British pharmaceutical firm GlaxoSmithKline (GSK), meanwhile, is using machine learning, a specialized form of AI, to develop medicines more quickly. With genetic information on 500,000 volunteers who donated their DNA to the UK Biobank, GSK is using AI to model and predict every gene’s effect on disease. Identifying patterns of gene settings in people with specific conditions will give GSK a roadmap to which genes to turn on or off, allowing it to design new treatments more quickly.

Karenann Terrell, who manages GSK’s digital, data and analytics strategies, predicts that machine learning will make it possible to reduce the development time of new drugs from about five years to around one year, according to the website AI Business.

“Axendia’s research shows that life science companies are drowning in meaningless data,” Matlis said. “The industry is obsessed with collecting, retaining and hoarding data to meet statutory and regulatory requirements. Unfortunately, most companies do not harness them.” As GSK is demonstrating, however, “AI tools can help distill value from these data to speed time-to-market while improving quality and patient outcomes.”


Sometimes, a drug works better when combined with other substances or is easier to take when delivered with a unique device or packaging, an approach known as combination therapy. For example, clinical trials show that treatments that combine aspirin, blood-pressure-lowering medication and a statin into a single pill reduce the risk factor for heart disease while increasing patients’ adherence to their dosing schedules. Combination therapies come in many forms, combining two or more drugs, biologics or medical devices to deliver a treatment.

The Biomodex EVIAS (endovascular intracranial aneurysm solution) models a specific patient’s aneurysm, allowing detailed advance planning of surgery. (Image © Biomodex)

Portal Instruments, a medical device firm based in Cambridge, Massachusetts, has developed a novel solution for administering large-molecule treatments: a needle-free injector that uses precise, high-pressure technology to administer a stream of medicine, thinner than a human hair, directly through the skin. Japan’s Takeda Pharmaceutical Company has partnered with Portal to use its injector for administering Entyvio, a monoclonal antibody for adults with ulcerative colitis.

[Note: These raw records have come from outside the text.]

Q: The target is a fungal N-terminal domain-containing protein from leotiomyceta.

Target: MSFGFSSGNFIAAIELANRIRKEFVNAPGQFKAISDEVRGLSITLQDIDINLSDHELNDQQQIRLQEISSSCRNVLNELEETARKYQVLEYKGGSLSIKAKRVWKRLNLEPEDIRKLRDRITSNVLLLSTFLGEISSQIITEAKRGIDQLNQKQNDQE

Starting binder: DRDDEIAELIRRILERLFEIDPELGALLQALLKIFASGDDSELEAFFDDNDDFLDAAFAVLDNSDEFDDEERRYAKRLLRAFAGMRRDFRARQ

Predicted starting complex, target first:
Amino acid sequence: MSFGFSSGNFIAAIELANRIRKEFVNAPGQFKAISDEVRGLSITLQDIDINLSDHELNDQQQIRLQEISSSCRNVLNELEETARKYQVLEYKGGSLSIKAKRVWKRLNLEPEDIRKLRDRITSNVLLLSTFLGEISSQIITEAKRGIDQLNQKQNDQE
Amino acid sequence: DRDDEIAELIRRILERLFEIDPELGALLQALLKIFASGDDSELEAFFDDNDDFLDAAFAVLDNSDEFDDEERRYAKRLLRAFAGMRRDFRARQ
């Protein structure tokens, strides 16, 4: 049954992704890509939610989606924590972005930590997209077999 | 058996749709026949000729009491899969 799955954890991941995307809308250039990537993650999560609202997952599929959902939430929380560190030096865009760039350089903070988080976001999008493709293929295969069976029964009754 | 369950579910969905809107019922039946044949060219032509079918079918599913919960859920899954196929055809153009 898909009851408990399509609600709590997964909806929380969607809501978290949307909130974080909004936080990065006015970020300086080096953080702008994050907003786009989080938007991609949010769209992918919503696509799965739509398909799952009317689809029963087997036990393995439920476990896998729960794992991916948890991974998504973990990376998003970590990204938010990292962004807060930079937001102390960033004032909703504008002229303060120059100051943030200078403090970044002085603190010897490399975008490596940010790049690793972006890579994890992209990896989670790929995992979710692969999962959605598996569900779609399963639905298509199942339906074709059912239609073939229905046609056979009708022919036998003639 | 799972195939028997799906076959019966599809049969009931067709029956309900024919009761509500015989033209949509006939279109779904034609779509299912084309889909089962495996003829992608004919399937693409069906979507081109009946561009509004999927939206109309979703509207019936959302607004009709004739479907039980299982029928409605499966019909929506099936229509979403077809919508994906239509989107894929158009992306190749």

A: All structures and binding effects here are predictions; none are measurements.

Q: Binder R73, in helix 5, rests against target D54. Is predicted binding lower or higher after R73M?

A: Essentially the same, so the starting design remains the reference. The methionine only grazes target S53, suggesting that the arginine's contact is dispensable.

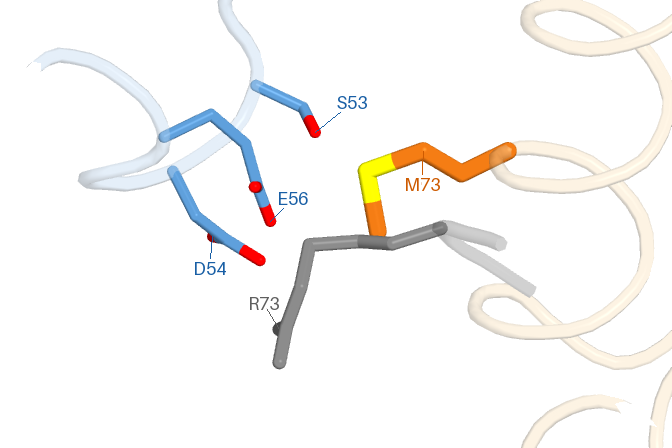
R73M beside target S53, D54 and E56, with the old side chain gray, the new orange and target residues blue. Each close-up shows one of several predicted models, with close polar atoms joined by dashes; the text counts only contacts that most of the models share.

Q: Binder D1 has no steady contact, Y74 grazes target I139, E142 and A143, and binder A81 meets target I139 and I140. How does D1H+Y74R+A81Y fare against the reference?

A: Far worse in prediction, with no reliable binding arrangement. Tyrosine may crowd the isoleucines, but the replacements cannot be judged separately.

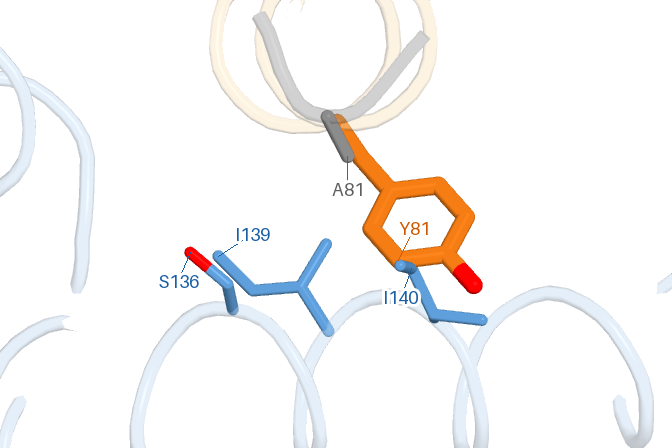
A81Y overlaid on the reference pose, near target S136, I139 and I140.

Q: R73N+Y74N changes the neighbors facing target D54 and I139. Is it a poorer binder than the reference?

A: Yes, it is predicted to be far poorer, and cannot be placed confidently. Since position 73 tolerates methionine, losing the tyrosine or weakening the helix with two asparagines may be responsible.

Platforms are well known as a way to book a car-sharing service or download music, but they’re also speeding the development of many personalized health innovations. Cloud-based platforms, for example, work across disjointed legacy systems, eliminating information silos to accelerate problem-solving.

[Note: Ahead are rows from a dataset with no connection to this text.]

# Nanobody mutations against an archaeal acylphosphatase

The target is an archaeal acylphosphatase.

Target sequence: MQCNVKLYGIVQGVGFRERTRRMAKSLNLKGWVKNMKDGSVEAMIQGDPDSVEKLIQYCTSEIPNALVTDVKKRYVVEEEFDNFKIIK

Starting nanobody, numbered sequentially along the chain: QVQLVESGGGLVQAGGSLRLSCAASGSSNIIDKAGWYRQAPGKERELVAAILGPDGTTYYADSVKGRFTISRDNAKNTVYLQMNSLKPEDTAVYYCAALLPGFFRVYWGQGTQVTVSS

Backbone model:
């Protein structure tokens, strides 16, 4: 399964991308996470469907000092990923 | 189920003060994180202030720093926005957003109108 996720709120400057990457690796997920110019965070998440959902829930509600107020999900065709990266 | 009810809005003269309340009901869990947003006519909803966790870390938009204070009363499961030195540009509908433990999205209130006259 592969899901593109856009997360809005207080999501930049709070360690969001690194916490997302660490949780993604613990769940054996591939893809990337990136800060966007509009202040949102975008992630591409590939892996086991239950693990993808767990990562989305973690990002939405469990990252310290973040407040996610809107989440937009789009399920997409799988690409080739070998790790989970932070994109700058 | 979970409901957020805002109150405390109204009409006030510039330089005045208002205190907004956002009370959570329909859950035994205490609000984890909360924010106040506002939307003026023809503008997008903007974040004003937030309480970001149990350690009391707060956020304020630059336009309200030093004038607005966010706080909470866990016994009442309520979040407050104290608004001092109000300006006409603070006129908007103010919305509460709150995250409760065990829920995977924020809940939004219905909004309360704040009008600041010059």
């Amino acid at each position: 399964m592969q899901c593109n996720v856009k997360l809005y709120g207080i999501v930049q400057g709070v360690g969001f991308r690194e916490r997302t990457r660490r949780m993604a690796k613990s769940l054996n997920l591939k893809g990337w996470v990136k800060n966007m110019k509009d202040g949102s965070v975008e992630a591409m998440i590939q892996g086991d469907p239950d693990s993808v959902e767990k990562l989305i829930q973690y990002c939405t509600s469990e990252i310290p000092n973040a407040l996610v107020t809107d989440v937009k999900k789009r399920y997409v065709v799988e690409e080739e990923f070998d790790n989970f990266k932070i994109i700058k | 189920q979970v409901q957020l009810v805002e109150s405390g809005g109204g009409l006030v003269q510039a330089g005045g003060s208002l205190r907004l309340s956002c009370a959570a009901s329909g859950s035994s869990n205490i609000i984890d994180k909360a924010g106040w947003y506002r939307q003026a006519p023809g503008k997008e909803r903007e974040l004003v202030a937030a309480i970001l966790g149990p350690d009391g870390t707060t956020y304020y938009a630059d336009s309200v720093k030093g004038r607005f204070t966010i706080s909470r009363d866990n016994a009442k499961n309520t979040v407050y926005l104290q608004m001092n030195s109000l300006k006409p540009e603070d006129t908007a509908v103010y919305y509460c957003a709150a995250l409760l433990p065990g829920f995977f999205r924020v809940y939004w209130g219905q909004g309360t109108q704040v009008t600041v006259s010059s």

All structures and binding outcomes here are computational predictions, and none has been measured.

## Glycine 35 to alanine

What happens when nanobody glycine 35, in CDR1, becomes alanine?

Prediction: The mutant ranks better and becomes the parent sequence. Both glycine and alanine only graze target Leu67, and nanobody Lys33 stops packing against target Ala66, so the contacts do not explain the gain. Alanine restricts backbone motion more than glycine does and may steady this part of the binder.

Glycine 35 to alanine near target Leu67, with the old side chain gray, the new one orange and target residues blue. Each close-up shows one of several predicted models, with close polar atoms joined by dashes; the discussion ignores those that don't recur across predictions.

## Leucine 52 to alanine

Because they can be accessed by authorized users from any internet-connected device with a simple web browser, cloud-based innovation platforms also enable collaboration throughout an organization and with multiple external partners.

In planning brain aneurysm surgeries, for example, it wasn’t enough for Biomodex to model the patient’s damaged brain artery. To guide the repair of the rupture, Biomodex also had to develop a way to convey how the artery actually worked with blood flowing through it.

Biomodex developed an algorithm, called Invivotech, which combines patient information, diagnostic data and physician input, all of which is automatically gathered, organized, analyzed and modeled on the company’s collaborative platform. The result: a 3D-printed model that mimics the in vivo mechanics of organic tissues in a matter of hours, not weeks or months.

“It’s the positive disruption of health care,” Matlis said. “Innovative technologies are enabling the Precision Medicine revolution, resulting in improved health outcomes for all of us.”